- **EXERCISE**: Whenever a line in this data holds the word "along", report that line in full.

◆ ◆ ◆ ◆ ◆

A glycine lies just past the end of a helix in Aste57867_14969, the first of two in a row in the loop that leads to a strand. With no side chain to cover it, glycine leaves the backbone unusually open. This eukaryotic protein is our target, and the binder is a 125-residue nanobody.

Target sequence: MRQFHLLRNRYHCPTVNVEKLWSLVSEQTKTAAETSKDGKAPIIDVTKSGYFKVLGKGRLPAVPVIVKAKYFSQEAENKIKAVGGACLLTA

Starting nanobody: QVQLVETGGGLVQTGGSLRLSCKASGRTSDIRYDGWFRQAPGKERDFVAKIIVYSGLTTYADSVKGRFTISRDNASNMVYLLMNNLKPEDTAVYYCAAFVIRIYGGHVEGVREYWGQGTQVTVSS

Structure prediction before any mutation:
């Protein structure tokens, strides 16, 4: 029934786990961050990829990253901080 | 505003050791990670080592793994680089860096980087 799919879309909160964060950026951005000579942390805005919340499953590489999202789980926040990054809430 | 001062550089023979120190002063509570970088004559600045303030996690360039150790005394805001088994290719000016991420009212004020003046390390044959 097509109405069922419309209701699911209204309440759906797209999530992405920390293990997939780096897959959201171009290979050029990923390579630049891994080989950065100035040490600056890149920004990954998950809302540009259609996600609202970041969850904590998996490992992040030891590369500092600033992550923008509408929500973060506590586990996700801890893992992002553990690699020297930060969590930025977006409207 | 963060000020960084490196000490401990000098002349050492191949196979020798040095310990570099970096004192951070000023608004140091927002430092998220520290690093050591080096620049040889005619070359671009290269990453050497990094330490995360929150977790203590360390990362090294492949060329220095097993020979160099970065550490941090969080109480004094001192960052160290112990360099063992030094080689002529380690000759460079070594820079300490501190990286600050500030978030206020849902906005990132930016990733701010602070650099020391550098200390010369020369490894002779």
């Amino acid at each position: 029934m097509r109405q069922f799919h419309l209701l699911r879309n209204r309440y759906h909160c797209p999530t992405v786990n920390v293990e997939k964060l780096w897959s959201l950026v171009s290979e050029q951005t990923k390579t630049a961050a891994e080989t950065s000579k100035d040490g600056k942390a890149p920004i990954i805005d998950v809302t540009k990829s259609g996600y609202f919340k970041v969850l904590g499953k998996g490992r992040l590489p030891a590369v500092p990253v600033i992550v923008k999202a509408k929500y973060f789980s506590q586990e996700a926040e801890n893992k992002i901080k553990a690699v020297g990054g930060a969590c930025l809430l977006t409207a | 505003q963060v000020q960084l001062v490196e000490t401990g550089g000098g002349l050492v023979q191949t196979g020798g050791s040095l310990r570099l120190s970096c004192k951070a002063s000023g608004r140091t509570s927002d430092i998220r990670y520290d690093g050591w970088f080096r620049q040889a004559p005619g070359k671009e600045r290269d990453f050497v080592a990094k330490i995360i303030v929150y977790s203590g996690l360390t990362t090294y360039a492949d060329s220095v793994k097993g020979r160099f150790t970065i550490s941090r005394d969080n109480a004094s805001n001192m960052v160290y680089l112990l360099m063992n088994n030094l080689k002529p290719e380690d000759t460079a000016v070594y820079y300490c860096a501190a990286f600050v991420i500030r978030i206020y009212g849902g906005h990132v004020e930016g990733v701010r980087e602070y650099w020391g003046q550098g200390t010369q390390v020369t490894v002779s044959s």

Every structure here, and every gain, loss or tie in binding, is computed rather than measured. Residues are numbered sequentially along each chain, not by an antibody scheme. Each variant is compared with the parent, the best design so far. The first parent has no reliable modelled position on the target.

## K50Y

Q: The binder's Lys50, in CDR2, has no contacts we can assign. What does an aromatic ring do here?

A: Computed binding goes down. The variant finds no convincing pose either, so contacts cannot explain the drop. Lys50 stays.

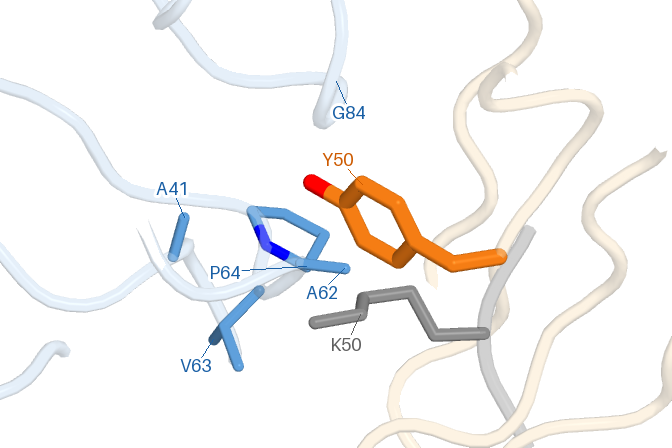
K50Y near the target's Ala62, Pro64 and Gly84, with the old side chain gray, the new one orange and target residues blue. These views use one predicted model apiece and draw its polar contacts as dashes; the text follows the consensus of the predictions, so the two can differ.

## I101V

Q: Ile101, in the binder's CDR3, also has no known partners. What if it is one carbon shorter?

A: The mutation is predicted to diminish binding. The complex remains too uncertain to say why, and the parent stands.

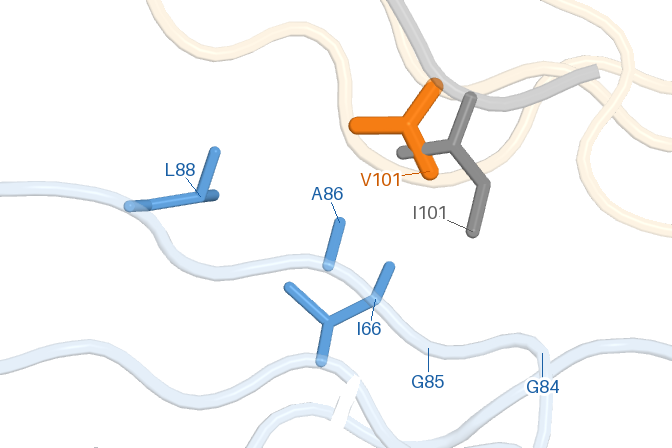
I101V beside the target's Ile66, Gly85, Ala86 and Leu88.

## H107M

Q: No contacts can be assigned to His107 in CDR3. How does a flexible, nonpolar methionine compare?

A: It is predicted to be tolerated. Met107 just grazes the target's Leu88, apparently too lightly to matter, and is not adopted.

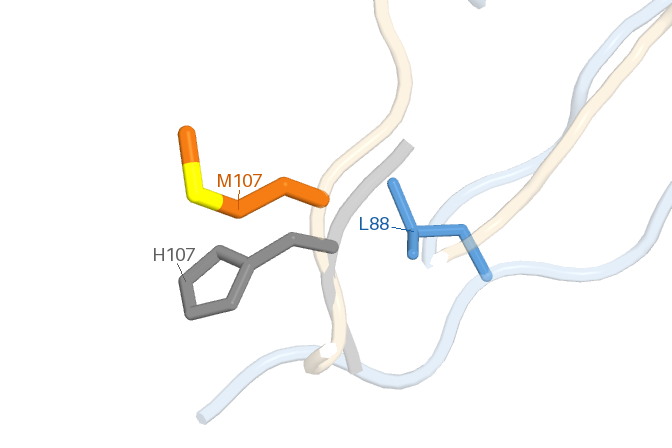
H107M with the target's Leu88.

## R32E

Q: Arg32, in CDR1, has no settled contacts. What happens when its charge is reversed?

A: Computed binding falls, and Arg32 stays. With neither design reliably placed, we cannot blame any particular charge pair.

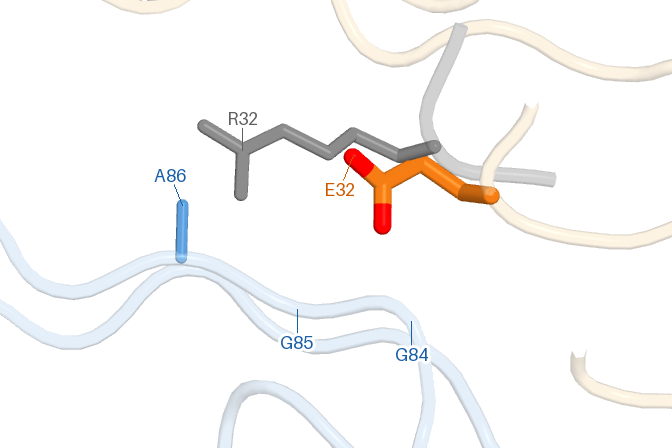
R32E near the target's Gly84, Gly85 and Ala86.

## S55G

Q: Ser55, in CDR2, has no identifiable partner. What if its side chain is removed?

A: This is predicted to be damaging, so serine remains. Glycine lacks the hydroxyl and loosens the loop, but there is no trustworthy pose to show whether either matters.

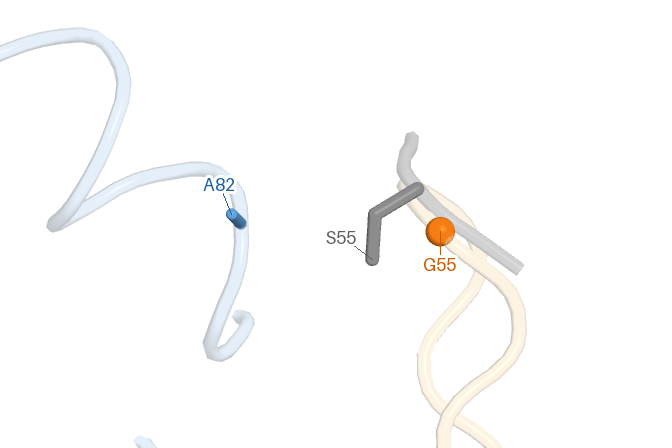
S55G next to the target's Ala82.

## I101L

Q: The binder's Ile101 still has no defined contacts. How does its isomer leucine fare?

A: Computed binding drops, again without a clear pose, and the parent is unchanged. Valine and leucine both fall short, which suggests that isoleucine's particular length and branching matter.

◆ ◆ ◆ ◆ ◆

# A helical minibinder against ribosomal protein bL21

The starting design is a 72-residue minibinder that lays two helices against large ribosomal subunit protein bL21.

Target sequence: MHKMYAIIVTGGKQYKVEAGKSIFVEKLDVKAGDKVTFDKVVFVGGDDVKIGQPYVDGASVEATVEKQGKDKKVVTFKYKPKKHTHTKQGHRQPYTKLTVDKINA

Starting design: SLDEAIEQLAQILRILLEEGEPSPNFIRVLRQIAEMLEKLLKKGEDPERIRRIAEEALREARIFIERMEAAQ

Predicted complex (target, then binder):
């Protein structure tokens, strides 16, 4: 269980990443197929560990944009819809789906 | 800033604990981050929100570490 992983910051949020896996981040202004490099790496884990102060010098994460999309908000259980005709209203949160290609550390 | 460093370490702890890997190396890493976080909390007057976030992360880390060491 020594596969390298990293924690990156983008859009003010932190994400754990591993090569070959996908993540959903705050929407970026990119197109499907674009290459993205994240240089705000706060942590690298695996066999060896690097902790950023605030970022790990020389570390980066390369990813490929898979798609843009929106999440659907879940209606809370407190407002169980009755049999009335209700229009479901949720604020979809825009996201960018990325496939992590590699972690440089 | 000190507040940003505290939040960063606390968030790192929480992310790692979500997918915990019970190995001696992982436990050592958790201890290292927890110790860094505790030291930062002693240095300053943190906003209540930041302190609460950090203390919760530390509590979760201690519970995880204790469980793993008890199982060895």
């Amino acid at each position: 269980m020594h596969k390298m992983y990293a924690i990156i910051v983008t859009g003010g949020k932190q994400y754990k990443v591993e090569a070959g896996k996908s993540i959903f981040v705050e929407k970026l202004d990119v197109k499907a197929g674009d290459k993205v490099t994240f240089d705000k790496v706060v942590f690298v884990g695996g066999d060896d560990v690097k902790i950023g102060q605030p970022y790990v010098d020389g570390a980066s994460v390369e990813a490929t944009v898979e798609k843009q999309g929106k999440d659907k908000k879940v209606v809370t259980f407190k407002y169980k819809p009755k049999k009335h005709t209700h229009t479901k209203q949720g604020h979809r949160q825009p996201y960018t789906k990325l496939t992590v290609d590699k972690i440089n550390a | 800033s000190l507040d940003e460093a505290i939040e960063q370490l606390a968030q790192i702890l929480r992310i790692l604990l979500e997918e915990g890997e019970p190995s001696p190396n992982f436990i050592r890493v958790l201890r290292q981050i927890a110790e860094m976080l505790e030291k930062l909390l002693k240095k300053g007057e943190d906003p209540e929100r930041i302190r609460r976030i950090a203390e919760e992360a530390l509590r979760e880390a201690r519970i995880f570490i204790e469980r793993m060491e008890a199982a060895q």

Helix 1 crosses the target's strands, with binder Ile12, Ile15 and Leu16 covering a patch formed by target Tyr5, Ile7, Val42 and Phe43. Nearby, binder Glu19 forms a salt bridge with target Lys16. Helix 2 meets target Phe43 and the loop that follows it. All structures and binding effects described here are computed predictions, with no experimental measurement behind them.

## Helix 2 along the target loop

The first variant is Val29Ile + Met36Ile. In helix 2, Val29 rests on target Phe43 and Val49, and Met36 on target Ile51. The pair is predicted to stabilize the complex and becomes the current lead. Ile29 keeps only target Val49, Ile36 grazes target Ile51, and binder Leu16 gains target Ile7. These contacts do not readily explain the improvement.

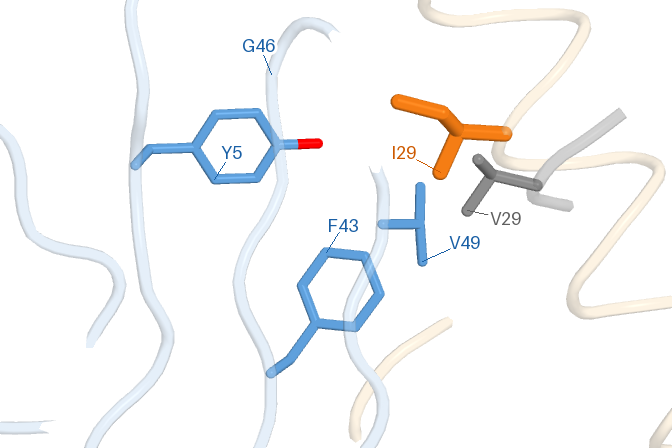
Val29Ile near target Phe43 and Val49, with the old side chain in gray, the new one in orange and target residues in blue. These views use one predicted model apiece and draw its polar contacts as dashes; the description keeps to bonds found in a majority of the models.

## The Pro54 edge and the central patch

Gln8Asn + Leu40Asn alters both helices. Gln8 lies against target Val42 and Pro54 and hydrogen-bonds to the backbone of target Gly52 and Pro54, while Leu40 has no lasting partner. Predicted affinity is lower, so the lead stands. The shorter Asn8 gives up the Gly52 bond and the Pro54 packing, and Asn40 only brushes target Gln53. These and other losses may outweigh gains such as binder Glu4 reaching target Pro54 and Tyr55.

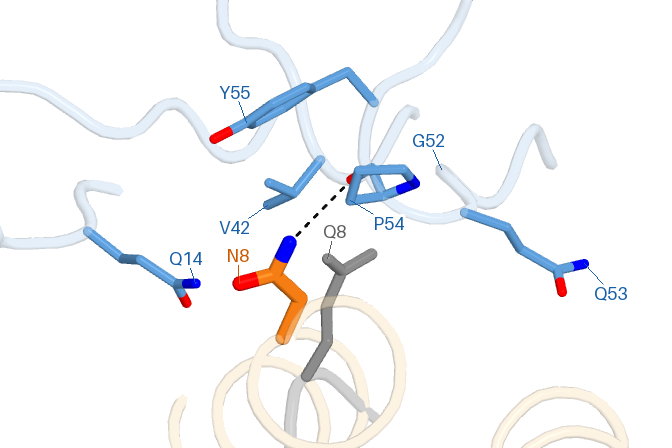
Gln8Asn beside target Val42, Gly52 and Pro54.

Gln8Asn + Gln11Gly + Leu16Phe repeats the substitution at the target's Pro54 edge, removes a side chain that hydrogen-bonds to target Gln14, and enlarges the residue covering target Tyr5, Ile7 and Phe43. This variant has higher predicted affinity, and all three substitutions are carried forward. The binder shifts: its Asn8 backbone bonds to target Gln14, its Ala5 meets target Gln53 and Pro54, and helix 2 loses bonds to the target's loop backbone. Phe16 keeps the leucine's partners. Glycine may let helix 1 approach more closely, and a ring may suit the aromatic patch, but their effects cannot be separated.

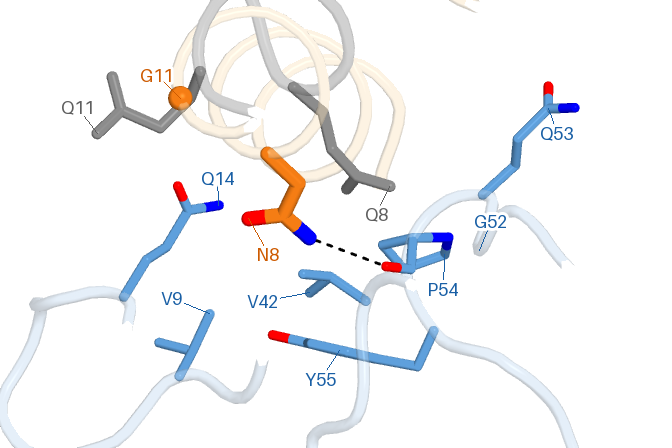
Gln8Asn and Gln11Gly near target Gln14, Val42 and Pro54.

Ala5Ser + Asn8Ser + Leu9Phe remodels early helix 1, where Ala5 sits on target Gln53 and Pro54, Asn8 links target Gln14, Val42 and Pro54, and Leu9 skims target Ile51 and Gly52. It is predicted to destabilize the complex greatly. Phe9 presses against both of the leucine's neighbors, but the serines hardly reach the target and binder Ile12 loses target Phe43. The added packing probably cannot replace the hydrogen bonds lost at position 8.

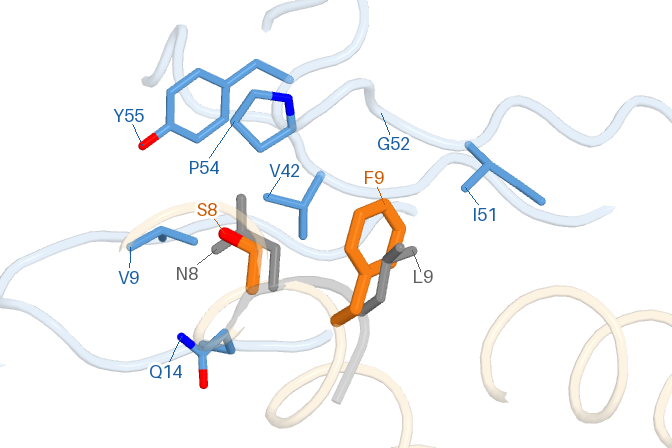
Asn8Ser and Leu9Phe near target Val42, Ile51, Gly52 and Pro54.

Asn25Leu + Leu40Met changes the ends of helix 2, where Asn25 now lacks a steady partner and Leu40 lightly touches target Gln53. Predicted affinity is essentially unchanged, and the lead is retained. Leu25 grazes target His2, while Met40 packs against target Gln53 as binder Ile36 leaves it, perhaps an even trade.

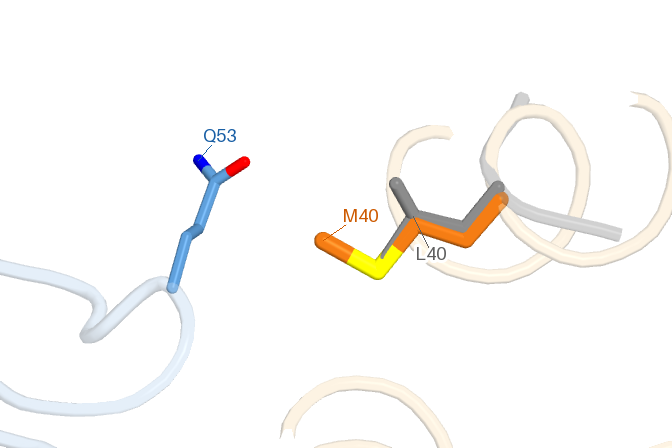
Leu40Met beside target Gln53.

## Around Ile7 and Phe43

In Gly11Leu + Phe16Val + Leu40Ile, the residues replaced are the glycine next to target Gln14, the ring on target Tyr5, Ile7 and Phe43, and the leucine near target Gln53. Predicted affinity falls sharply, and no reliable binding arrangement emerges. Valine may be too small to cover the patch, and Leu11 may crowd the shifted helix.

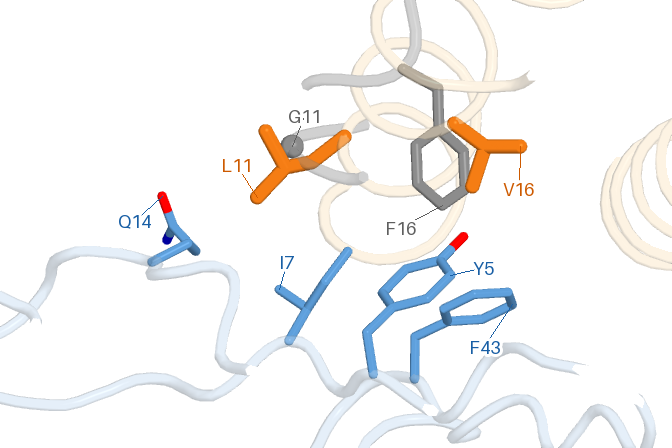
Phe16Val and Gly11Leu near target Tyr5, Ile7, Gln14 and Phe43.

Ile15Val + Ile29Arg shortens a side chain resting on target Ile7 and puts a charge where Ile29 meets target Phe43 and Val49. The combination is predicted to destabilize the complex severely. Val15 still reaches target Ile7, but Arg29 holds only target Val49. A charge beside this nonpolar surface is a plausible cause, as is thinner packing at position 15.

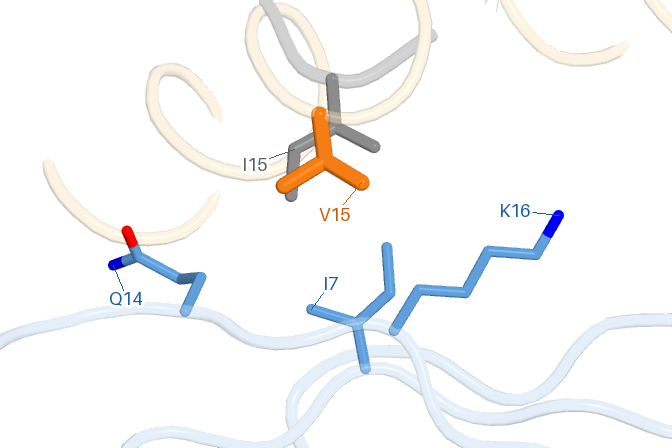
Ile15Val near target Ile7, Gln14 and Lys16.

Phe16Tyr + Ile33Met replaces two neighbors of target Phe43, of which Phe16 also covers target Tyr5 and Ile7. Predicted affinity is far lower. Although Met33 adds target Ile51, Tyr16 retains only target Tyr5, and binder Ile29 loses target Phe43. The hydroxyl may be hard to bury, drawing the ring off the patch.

◆ ◆ ◆ ◆ ◆

- **WRITTEN RESPONSE**:
Every structure here, and every gain, loss or tie in binding, is computed rather than measured. Residues are numbered sequentially along each chain, not by an antibody scheme. Each variant is compared with the parent, the best design so far. The first parent has no reliable modelled position on the target.
## Helix 2 along the target loop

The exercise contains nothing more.